◆ **Task to complete**: Reproduce the lines below verbatim. Pictures are to be omitted.

━━━━━━━━━━

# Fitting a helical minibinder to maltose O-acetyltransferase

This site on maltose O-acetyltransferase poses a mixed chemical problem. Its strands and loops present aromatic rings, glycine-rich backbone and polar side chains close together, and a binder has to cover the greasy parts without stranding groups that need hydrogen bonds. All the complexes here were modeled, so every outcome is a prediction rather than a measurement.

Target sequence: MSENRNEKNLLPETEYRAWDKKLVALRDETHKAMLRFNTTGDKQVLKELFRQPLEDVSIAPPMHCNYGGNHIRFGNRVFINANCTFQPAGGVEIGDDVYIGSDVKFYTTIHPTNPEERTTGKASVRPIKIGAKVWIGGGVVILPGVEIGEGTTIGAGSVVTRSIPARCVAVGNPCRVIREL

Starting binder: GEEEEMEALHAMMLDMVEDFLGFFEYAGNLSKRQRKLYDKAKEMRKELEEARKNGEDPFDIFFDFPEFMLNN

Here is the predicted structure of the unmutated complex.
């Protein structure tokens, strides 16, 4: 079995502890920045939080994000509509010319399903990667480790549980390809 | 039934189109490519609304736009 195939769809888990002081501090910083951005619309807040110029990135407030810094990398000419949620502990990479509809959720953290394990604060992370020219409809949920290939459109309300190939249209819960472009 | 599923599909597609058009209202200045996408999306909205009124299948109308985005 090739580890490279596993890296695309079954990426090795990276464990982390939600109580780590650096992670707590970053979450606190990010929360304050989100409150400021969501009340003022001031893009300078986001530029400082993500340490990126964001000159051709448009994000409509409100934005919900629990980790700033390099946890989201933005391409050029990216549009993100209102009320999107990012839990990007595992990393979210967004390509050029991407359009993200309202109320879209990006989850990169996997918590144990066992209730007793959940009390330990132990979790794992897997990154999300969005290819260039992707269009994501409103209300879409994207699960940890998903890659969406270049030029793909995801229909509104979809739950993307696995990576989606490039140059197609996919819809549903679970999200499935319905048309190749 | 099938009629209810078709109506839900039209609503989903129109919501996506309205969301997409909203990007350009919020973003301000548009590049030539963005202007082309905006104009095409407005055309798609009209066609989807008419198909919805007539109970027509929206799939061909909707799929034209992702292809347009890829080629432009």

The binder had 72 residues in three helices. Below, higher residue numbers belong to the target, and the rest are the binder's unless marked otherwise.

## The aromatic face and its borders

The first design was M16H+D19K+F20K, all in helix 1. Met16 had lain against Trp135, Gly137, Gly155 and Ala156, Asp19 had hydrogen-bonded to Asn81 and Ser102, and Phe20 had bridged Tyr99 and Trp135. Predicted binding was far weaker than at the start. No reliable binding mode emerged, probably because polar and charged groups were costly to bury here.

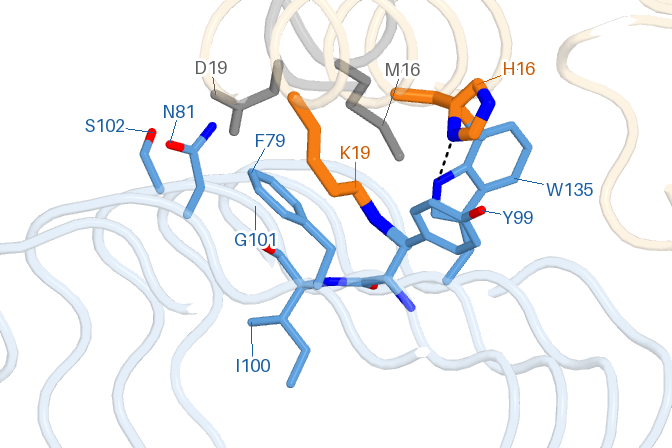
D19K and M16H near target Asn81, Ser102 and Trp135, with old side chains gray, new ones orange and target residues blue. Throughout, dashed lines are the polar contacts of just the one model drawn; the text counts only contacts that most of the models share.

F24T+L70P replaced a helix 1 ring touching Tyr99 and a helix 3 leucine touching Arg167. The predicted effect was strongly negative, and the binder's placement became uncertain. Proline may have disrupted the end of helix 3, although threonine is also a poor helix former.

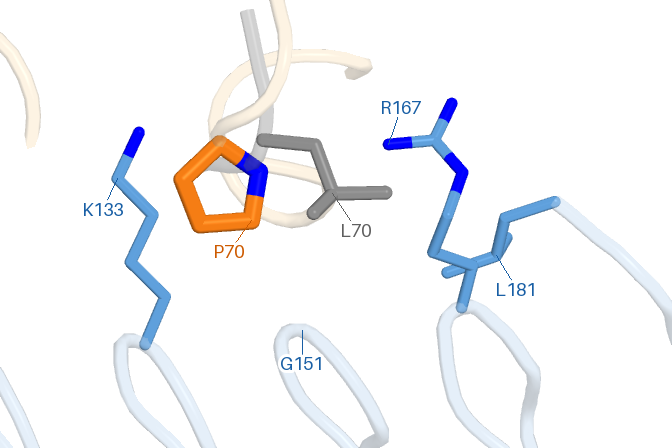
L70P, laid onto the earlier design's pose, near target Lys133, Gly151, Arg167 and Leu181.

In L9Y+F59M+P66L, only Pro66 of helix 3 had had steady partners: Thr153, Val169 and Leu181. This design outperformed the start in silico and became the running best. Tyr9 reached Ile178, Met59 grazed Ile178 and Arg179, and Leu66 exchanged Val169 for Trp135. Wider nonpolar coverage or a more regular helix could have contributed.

━━━━━━━━━━

◆ **Output below**:
# Fitting a helical minibinder to maltose O-acetyltransferase

This site on maltose O-acetyltransferase poses a mixed chemical problem. Its strands and loops present aromatic rings, glycine-rich backbone and polar side chains close together, and a binder has to cover the greasy parts without stranding groups that need hydrogen bonds. All the complexes here were modeled, so every outcome is a prediction rather than a measurement.

Target sequence: MSENRNEKNLLPETEYRAWDKKLVALRDETHKAMLRFNTTGDKQVLKELFRQPLEDVSIAPPMHCNYGGNHIRFGNRVFINANCTFQPAGGVEIGDDVYIGSDVKFYTTIHPTNPEERTTGKASVRPIKIGAKVWIGGGVVILPGVEIGEGTTIGAGSVVTRSIPARCVAVGNPCRVIREL

Starting binder: GEEEEMEALHAMMLDMVEDFLGFFEYAGNLSKRQRKLYDKAKEMRKELEEARKNGEDPFDIFFDFPEFMLNN

Here is the predicted structure of the unmutated complex.
């Protein structure tokens, strides 16, 4: 079995502890920045939080994000509509010319399903990667480790549980390809 | 039934189109490519609304736009 195939769809888990002081501090910083951005619309807040110029990135407030810094990398000419949620502990990479509809959720953290394990604060992370020219409809949920290939459109309300190939249209819960472009 | 599923599909597609058009209202200045996408999306909205009124299948109308985005 090739580890490279596993890296695309079954990426090795990276464990982390939600109580780590650096992670707590970053979450606190990010929360304050989100409150400021969501009340003022001031893009300078986001530029400082993500340490990126964001000159051709448009994000409509409100934005919900629990980790700033390099946890989201933005391409050029990216549009993100209102009320999107990012839990990007595992990393979210967004390509050029991407359009993200309202109320879209990006989850990169996997918590144990066992209730007793959940009390330990132990979790794992897997990154999300969005290819260039992707269009994501409103209300879409994207699960940890998903890659969406270049030029793909995801229909509104979809739950993307696995990576989606490039140059197609996919819809549903679970999200499935319905048309190749 | 099938009629209810078709109506839900039209609503989903129109919501996506309205969301997409909203990007350009919020973003301000548009590049030539963005202007082309905006104009095409407005055309798609009209066609989807008419198909919805007539109970027509929206799939061909909707799929034209992702292809347009890829080629432009």

The binder had 72 residues in three helices. Below, higher residue numbers belong to the target, and the rest are the binder's unless marked otherwise.

## The aromatic face and its borders

The first design was M16H+D19K+F20K, all in helix 1. Met16 had lain against Trp135, Gly137, Gly155 and Ala156, Asp19 had hydrogen-bonded to Asn81 and Ser102, and Phe20 had bridged Tyr99 and Trp135. Predicted binding was far weaker than at the start. No reliable binding mode emerged, probably because polar and charged groups were costly to bury here.

D19K and M16H near target Asn81, Ser102 and Trp135, with old side chains gray, new ones orange and target residues blue. Throughout, dashed lines are the polar contacts of just the one model drawn; the text counts only contacts that most of the models share.

F24T+L70P replaced a helix 1 ring touching Tyr99 and a helix 3 leucine touching Arg167. The predicted effect was strongly negative, and the binder's placement became uncertain. Proline may have disrupted the end of helix 3, although threonine is also a poor helix former.

L70P, laid onto the earlier design's pose, near target Lys133, Gly151, Arg167 and Leu181.

In L9Y+F59M+P66L, only Pro66 of helix 3 had had steady partners: Thr153, Val169 and Leu181. This design outperformed the start in silico and became the running best. Tyr9 reached Ile178, Met59 grazed Ile178 and Arg179, and Leu66 exchanged Val169 for Trp135. Wider nonpolar coverage or a more regular helix could have contributed.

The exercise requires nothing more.